**Input records**
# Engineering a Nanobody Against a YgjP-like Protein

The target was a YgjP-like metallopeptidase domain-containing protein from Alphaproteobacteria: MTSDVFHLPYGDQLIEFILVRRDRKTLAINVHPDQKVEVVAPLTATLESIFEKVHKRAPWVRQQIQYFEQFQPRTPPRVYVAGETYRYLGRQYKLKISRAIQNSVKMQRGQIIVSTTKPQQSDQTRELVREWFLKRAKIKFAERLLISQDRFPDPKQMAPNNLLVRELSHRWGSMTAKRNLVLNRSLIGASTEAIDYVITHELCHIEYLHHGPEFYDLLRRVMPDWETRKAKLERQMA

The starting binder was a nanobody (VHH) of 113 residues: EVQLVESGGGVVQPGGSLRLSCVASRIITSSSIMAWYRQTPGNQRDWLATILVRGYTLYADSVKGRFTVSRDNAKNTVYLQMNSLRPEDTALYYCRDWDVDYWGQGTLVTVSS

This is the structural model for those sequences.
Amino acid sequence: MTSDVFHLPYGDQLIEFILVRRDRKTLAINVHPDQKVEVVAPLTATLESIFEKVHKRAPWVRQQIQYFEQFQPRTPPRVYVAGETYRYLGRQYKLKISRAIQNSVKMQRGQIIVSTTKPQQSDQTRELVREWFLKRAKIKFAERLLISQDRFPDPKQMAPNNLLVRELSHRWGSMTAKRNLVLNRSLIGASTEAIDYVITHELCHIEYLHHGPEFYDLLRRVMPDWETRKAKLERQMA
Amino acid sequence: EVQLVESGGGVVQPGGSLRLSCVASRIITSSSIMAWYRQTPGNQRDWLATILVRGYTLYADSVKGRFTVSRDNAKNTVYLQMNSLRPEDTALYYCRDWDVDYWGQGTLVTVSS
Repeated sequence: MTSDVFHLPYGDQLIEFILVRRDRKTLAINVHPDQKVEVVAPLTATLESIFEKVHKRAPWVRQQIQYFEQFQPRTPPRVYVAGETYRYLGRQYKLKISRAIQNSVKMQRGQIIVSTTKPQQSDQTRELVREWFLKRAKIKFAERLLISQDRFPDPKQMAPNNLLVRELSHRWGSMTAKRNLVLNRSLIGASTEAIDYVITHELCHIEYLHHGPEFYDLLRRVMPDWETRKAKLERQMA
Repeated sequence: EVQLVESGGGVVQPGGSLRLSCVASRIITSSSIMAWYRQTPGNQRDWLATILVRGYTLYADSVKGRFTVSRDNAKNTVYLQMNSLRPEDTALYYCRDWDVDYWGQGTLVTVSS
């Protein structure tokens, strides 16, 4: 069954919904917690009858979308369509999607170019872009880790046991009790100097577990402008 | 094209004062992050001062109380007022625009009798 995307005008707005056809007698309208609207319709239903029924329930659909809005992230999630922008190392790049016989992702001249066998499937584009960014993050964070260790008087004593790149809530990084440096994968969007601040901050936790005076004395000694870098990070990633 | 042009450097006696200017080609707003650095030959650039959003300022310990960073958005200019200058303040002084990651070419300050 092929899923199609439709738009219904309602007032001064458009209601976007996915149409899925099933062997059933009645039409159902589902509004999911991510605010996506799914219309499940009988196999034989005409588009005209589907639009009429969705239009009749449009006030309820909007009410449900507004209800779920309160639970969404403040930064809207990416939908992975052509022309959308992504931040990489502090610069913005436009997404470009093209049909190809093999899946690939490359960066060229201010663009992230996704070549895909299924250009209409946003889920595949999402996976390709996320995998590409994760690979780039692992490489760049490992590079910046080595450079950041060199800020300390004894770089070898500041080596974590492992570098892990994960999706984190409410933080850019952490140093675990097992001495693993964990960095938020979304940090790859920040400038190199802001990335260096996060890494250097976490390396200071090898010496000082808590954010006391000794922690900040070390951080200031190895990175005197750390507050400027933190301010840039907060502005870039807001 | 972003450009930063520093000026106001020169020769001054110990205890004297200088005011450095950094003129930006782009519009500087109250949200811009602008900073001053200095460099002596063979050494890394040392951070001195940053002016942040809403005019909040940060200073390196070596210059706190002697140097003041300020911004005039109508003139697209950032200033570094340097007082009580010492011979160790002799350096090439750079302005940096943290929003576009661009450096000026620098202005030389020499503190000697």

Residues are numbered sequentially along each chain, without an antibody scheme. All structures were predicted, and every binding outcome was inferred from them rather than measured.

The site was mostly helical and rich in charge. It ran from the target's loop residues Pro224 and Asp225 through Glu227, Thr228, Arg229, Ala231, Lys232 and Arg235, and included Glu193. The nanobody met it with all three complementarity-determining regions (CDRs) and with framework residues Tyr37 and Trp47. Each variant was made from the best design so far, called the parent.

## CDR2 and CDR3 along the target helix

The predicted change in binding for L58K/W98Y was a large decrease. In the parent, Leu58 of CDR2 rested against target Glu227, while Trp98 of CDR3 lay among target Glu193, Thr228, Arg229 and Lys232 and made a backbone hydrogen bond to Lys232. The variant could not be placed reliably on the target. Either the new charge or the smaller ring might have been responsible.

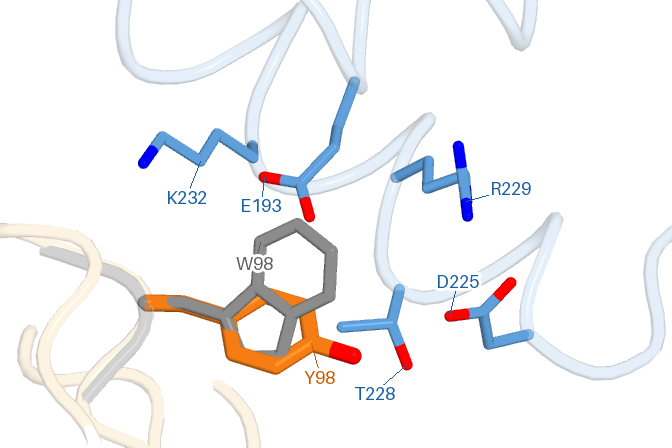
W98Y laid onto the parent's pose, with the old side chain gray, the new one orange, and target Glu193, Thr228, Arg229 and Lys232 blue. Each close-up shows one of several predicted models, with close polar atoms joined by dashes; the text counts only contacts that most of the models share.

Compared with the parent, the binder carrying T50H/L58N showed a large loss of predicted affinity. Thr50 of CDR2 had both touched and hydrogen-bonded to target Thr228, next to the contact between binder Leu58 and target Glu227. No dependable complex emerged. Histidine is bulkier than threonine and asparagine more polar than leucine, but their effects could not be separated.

**Work task**
Could you give all the records again, exactly, minus the pictures?

**Response box**
# Engineering a Nanobody Against a YgjP-like Protein

The target was a YgjP-like metallopeptidase domain-containing protein from Alphaproteobacteria: MTSDVFHLPYGDQLIEFILVRRDRKTLAINVHPDQKVEVVAPLTATLESIFEKVHKRAPWVRQQIQYFEQFQPRTPPRVYVAGETYRYLGRQYKLKISRAIQNSVKMQRGQIIVSTTKPQQSDQTRELVREWFLKRAKIKFAERLLISQDRFPDPKQMAPNNLLVRELSHRWGSMTAKRNLVLNRSLIGASTEAIDYVITHELCHIEYLHHGPEFYDLLRRVMPDWETRKAKLERQMA

The starting binder was a nanobody (VHH) of 113 residues: EVQLVESGGGVVQPGGSLRLSCVASRIITSSSIMAWYRQTPGNQRDWLATILVRGYTLYADSVKGRFTVSRDNAKNTVYLQMNSLRPEDTALYYCRDWDVDYWGQGTLVTVSS

This is the structural model for those sequences.
Amino acid sequence: MTSDVFHLPYGDQLIEFILVRRDRKTLAINVHPDQKVEVVAPLTATLESIFEKVHKRAPWVRQQIQYFEQFQPRTPPRVYVAGETYRYLGRQYKLKISRAIQNSVKMQRGQIIVSTTKPQQSDQTRELVREWFLKRAKIKFAERLLISQDRFPDPKQMAPNNLLVRELSHRWGSMTAKRNLVLNRSLIGASTEAIDYVITHELCHIEYLHHGPEFYDLLRRVMPDWETRKAKLERQMA
Amino acid sequence: EVQLVESGGGVVQPGGSLRLSCVASRIITSSSIMAWYRQTPGNQRDWLATILVRGYTLYADSVKGRFTVSRDNAKNTVYLQMNSLRPEDTALYYCRDWDVDYWGQGTLVTVSS
Repeated sequence: MTSDVFHLPYGDQLIEFILVRRDRKTLAINVHPDQKVEVVAPLTATLESIFEKVHKRAPWVRQQIQYFEQFQPRTPPRVYVAGETYRYLGRQYKLKISRAIQNSVKMQRGQIIVSTTKPQQSDQTRELVREWFLKRAKIKFAERLLISQDRFPDPKQMAPNNLLVRELSHRWGSMTAKRNLVLNRSLIGASTEAIDYVITHELCHIEYLHHGPEFYDLLRRVMPDWETRKAKLERQMA
Repeated sequence: EVQLVESGGGVVQPGGSLRLSCVASRIITSSSIMAWYRQTPGNQRDWLATILVRGYTLYADSVKGRFTVSRDNAKNTVYLQMNSLRPEDTALYYCRDWDVDYWGQGTLVTVSS
């Protein structure tokens, strides 16, 4: 069954919904917690009858979308369509999607170019872009880790046991009790100097577990402008 | 094209004062992050001062109380007022625009009798 995307005008707005056809007698309208609207319709239903029924329930659909809005992230999630922008190392790049016989992702001249066998499937584009960014993050964070260790008087004593790149809530990084440096994968969007601040901050936790005076004395000694870098990070990633 | 042009450097006696200017080609707003650095030959650039959003300022310990960073958005200019200058303040002084990651070419300050 092929899923199609439709738009219904309602007032001064458009209601976007996915149409899925099933062997059933009645039409159902589902509004999911991510605010996506799914219309499940009988196999034989005409588009005209589907639009009429969705239009009749449009006030309820909007009410449900507004209800779920309160639970969404403040930064809207990416939908992975052509022309959308992504931040990489502090610069913005436009997404470009093209049909190809093999899946690939490359960066060229201010663009992230996704070549895909299924250009209409946003889920595949999402996976390709996320995998590409994760690979780039692992490489760049490992590079910046080595450079950041060199800020300390004894770089070898500041080596974590492992570098892990994960999706984190409410933080850019952490140093675990097992001495693993964990960095938020979304940090790859920040400038190199802001990335260096996060890494250097976490390396200071090898010496000082808590954010006391000794922690900040070390951080200031190895990175005197750390507050400027933190301010840039907060502005870039807001 | 972003450009930063520093000026106001020169020769001054110990205890004297200088005011450095950094003129930006782009519009500087109250949200811009602008900073001053200095460099002596063979050494890394040392951070001195940053002016942040809403005019909040940060200073390196070596210059706190002697140097003041300020911004005039109508003139697209950032200033570094340097007082009580010492011979160790002799350096090439750079302005940096943290929003576009661009450096000026620098202005030389020499503190000697």

Residues are numbered sequentially along each chain, without an antibody scheme. All structures were predicted, and every binding outcome was inferred from them rather than measured.

The site was mostly helical and rich in charge. It ran from the target's loop residues Pro224 and Asp225 through Glu227, Thr228, Arg229, Ala231, Lys232 and Arg235, and included Glu193. The nanobody met it with all three complementarity-determining regions (CDRs) and with framework residues Tyr37 and Trp47. Each variant was made from the best design so far, called the parent.

## CDR2 and CDR3 along the target helix

The predicted change in binding for L58K/W98Y was a large decrease. In the parent, Leu58 of CDR2 rested against target Glu227, while Trp98 of CDR3 lay among target Glu193, Thr228, Arg229 and Lys232 and made a backbone hydrogen bond to Lys232. The variant could not be placed reliably on the target. Either the new charge or the smaller ring might have been responsible.

W98Y laid onto the parent's pose, with the old side chain gray, the new one orange, and target Glu193, Thr228, Arg229 and Lys232 blue. Each close-up shows one of several predicted models, with close polar atoms joined by dashes; the text counts only contacts that most of the models share.

Compared with the parent, the binder carrying T50H/L58N showed a large loss of predicted affinity. Thr50 of CDR2 had both touched and hydrogen-bonded to target Thr228, next to the contact between binder Leu58 and target Glu227. No dependable complex emerged. Histidine is bulkier than threonine and asparagine more polar than leucine, but their effects could not be separated.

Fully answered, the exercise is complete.